DATA RECORDS —
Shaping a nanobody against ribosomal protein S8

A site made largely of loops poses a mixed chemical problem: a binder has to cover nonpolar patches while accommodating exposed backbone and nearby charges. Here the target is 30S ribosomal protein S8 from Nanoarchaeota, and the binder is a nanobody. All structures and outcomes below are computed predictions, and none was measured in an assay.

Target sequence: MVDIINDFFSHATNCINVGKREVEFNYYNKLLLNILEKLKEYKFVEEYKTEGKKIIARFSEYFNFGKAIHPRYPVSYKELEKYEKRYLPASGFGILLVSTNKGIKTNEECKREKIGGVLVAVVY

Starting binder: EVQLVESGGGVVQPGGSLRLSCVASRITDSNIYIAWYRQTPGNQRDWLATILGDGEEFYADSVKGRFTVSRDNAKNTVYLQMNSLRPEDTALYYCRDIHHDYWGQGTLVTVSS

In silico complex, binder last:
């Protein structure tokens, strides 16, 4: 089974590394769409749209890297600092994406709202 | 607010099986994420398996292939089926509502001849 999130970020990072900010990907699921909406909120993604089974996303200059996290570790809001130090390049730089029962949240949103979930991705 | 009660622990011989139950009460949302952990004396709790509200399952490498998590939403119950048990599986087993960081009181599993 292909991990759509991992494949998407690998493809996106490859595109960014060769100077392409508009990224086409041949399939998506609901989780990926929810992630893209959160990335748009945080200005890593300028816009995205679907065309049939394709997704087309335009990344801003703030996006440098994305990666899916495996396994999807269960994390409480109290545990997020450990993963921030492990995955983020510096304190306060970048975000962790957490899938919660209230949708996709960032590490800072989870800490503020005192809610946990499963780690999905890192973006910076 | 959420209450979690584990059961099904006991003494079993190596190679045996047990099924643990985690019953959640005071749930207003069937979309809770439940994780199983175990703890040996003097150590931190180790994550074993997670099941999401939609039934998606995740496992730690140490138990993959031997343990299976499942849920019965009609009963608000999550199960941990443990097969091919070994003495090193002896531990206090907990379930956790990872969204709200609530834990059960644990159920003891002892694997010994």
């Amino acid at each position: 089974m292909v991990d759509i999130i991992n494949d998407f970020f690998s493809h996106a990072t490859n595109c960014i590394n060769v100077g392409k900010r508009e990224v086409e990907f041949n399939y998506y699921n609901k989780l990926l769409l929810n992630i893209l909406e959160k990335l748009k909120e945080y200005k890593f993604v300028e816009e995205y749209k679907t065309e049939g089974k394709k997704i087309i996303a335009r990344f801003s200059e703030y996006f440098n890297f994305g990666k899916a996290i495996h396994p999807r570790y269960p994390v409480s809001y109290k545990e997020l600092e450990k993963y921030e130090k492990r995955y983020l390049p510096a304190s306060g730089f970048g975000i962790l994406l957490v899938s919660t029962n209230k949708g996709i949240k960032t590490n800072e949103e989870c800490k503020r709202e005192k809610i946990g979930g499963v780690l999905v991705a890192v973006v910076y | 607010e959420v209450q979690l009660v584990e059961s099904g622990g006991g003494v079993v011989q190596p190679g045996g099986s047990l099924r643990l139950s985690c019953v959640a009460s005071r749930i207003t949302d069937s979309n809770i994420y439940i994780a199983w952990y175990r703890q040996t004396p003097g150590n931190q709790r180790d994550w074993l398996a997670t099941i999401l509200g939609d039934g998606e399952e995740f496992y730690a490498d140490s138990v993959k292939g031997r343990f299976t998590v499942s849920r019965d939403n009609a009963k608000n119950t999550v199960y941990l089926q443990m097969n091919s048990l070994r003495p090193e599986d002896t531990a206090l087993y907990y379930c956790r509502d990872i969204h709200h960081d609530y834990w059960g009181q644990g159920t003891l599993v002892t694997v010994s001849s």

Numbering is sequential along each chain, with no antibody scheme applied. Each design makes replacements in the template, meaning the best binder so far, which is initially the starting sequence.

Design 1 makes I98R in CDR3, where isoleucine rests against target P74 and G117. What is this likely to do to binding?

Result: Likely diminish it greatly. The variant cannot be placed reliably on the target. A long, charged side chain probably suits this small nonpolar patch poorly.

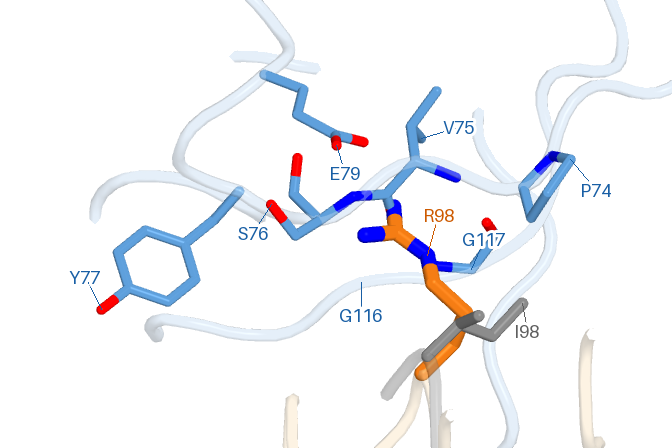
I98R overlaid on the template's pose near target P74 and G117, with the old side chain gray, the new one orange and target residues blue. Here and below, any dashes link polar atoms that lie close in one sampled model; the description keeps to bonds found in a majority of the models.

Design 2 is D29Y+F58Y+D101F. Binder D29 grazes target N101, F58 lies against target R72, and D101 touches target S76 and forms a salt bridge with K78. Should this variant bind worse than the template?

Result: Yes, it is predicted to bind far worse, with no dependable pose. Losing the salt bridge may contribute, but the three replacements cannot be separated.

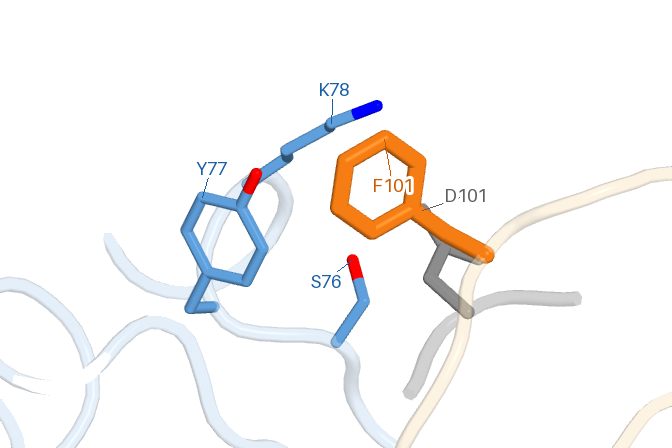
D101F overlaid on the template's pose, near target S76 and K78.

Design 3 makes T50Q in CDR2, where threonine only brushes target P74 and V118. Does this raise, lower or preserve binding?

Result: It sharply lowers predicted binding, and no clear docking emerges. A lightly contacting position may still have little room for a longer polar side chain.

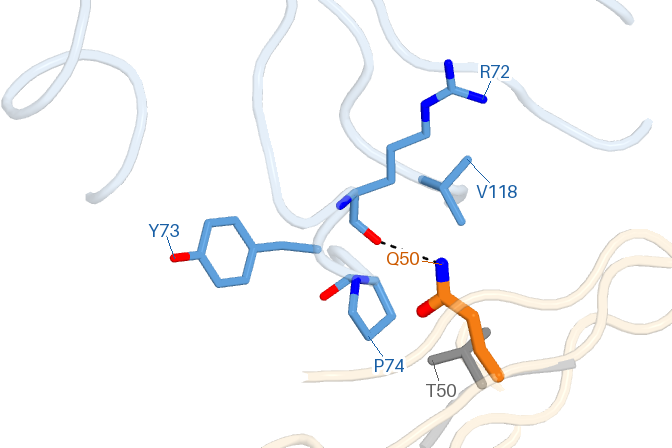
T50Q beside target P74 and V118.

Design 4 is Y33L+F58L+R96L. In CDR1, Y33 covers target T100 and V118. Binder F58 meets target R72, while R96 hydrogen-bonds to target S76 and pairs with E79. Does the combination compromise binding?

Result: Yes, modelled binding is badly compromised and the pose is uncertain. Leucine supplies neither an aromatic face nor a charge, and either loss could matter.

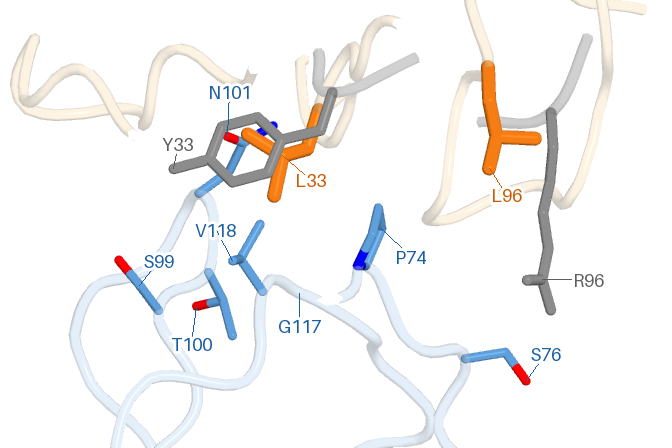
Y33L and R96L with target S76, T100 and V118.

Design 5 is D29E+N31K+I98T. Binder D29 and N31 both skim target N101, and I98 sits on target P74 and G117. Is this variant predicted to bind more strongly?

WHAT IS EXPECTED — Copy every entry word for word, but omit the pictures.

EXERCISE RESULT —
Shaping a nanobody against ribosomal protein S8

A site made largely of loops poses a mixed chemical problem: a binder has to cover nonpolar patches while accommodating exposed backbone and nearby charges. Here the target is 30S ribosomal protein S8 from Nanoarchaeota, and the binder is a nanobody. All structures and outcomes below are computed predictions, and none was measured in an assay.

Target sequence: MVDIINDFFSHATNCINVGKREVEFNYYNKLLLNILEKLKEYKFVEEYKTEGKKIIARFSEYFNFGKAIHPRYPVSYKELEKYEKRYLPASGFGILLVSTNKGIKTNEECKREKIGGVLVAVVY

Starting binder: EVQLVESGGGVVQPGGSLRLSCVASRITDSNIYIAWYRQTPGNQRDWLATILGDGEEFYADSVKGRFTVSRDNAKNTVYLQMNSLRPEDTALYYCRDIHHDYWGQGTLVTVSS

In silico complex, binder last:
């Protein structure tokens, strides 16, 4: 089974590394769409749209890297600092994406709202 | 607010099986994420398996292939089926509502001849 999130970020990072900010990907699921909406909120993604089974996303200059996290570790809001130090390049730089029962949240949103979930991705 | 009660622990011989139950009460949302952990004396709790509200399952490498998590939403119950048990599986087993960081009181599993 292909991990759509991992494949998407690998493809996106490859595109960014060769100077392409508009990224086409041949399939998506609901989780990926929810992630893209959160990335748009945080200005890593300028816009995205679907065309049939394709997704087309335009990344801003703030996006440098994305990666899916495996396994999807269960994390409480109290545990997020450990993963921030492990995955983020510096304190306060970048975000962790957490899938919660209230949708996709960032590490800072989870800490503020005192809610946990499963780690999905890192973006910076 | 959420209450979690584990059961099904006991003494079993190596190679045996047990099924643990985690019953959640005071749930207003069937979309809770439940994780199983175990703890040996003097150590931190180790994550074993997670099941999401939609039934998606995740496992730690140490138990993959031997343990299976499942849920019965009609009963608000999550199960941990443990097969091919070994003495090193002896531990206090907990379930956790990872969204709200609530834990059960644990159920003891002892694997010994």
């Amino acid at each position: 089974m292909v991990d759509i999130i991992n494949d998407f970020f690998s493809h996106a990072t490859n595109c960014i590394n060769v100077g392409k900010r508009e990224v086409e990907f041949n399939y998506y699921n609901k989780l990926l769409l929810n992630i893209l909406e959160k990335l748009k909120e945080y200005k890593f993604v300028e816009e995205y749209k679907t065309e049939g089974k394709k997704i087309i996303a335009r990344f801003s200059e703030y996006f440098n890297f994305g990666k899916a996290i495996h396994p999807r570790y269960p994390v409480s809001y109290k545990e997020l600092e450990k993963y921030e130090k492990r995955y983020l390049p510096a304190s306060g730089f970048g975000i962790l994406l957490v899938s919660t029962n209230k949708g996709i949240k960032t590490n800072e949103e989870c800490k503020r709202e005192k809610i946990g979930g499963v780690l999905v991705a890192v973006v910076y | 607010e959420v209450q979690l009660v584990e059961s099904g622990g006991g003494v079993v011989q190596p190679g045996g099986s047990l099924r643990l139950s985690c019953v959640a009460s005071r749930i207003t949302d069937s979309n809770i994420y439940i994780a199983w952990y175990r703890q040996t004396p003097g150590n931190q709790r180790d994550w074993l398996a997670t099941i999401l509200g939609d039934g998606e399952e995740f496992y730690a490498d140490s138990v993959k292939g031997r343990f299976t998590v499942s849920r019965d939403n009609a009963k608000n119950t999550v199960y941990l089926q443990m097969n091919s048990l070994r003495p090193e599986d002896t531990a206090l087993y907990y379930c956790r509502d990872i969204h709200h960081d609530y834990w059960g009181q644990g159920t003891l599993v002892t694997v010994s001849s």

Numbering is sequential along each chain, with no antibody scheme applied. Each design makes replacements in the template, meaning the best binder so far, which is initially the starting sequence.

Design 1 makes I98R in CDR3, where isoleucine rests against target P74 and G117. What is this likely to do to binding?

Result: Likely diminish it greatly. The variant cannot be placed reliably on the target. A long, charged side chain probably suits this small nonpolar patch poorly.

I98R overlaid on the template's pose near target P74 and G117, with the old side chain gray, the new one orange and target residues blue. Here and below, any dashes link polar atoms that lie close in one sampled model; the description keeps to bonds found in a majority of the models.

Design 2 is D29Y+F58Y+D101F. Binder D29 grazes target N101, F58 lies against target R72, and D101 touches target S76 and forms a salt bridge with K78. Should this variant bind worse than the template?

Result: Yes, it is predicted to bind far worse, with no dependable pose. Losing the salt bridge may contribute, but the three replacements cannot be separated.

D101F overlaid on the template's pose, near target S76 and K78.

Design 3 makes T50Q in CDR2, where threonine only brushes target P74 and V118. Does this raise, lower or preserve binding?

Result: It sharply lowers predicted binding, and no clear docking emerges. A lightly contacting position may still have little room for a longer polar side chain.

T50Q beside target P74 and V118.

Design 4 is Y33L+F58L+R96L. In CDR1, Y33 covers target T100 and V118. Binder F58 meets target R72, while R96 hydrogen-bonds to target S76 and pairs with E79. Does the combination compromise binding?

Result: Yes, modelled binding is badly compromised and the pose is uncertain. Leucine supplies neither an aromatic face nor a charge, and either loss could matter.

Y33L and R96L with target S76, T100 and V118.

Design 5 is D29E+N31K+I98T. Binder D29 and N31 both skim target N101, and I98 sits on target P74 and G117. Is this variant predicted to bind more strongly?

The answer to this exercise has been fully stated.